TRY IT: Lines in the records below that contain the word "binding" must each be copied.

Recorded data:
____________

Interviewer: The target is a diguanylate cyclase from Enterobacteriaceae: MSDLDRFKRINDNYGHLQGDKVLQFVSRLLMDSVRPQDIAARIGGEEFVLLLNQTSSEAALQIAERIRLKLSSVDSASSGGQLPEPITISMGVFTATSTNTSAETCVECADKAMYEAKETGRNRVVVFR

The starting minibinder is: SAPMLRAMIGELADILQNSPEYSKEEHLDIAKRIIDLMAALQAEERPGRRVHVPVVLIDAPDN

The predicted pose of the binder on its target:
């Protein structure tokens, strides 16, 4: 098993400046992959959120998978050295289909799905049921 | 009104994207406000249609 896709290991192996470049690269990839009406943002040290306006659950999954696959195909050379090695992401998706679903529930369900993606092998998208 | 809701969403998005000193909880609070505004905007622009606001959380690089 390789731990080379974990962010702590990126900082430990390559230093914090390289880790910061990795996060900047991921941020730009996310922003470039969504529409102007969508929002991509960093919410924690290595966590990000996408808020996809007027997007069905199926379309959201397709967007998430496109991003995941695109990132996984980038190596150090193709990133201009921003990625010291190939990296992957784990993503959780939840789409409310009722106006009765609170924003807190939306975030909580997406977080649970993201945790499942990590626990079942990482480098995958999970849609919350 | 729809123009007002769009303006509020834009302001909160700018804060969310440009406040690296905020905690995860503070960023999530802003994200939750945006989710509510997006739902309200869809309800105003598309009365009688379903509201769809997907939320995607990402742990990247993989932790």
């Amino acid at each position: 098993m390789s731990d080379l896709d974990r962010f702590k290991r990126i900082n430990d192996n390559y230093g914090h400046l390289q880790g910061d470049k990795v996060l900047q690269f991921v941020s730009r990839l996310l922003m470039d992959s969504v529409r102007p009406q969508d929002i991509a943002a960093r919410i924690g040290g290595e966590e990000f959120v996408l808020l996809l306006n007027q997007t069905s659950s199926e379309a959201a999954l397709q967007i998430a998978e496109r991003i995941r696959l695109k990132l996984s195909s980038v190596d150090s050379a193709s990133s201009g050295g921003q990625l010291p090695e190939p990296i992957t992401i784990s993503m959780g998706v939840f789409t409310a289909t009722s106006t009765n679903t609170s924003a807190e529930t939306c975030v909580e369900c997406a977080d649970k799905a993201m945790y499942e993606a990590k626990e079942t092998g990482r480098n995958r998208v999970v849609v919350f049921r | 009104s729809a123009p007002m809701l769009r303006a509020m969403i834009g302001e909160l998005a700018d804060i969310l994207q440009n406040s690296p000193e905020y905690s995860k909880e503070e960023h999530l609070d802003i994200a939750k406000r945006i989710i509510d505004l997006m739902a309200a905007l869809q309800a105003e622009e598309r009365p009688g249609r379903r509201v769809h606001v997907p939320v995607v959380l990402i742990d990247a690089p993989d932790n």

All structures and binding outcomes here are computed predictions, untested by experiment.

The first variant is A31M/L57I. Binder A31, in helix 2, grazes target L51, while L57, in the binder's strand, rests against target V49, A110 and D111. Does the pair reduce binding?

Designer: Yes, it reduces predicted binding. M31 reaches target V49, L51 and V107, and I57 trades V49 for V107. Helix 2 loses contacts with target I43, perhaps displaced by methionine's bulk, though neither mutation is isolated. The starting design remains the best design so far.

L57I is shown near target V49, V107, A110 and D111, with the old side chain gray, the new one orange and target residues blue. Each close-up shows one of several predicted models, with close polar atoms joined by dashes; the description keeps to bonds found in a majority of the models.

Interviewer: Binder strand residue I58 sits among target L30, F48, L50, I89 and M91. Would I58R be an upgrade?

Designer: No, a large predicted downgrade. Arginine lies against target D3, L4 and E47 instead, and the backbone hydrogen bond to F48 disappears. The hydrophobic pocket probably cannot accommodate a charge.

____________

EXERCISE ANSWER:
All structures and binding outcomes here are computed predictions, untested by experiment.
The first variant is A31M/L57I. Binder A31, in helix 2, grazes target L51, while L57, in the binder's strand, rests against target V49, A110 and D111. Does the pair reduce binding?
Designer: Yes, it reduces predicted binding. M31 reaches target V49, L51 and V107, and I57 trades V49 for V107. Helix 2 loses contacts with target I43, perhaps displaced by methionine's bulk, though neither mutation is isolated. The starting design remains the best design so far.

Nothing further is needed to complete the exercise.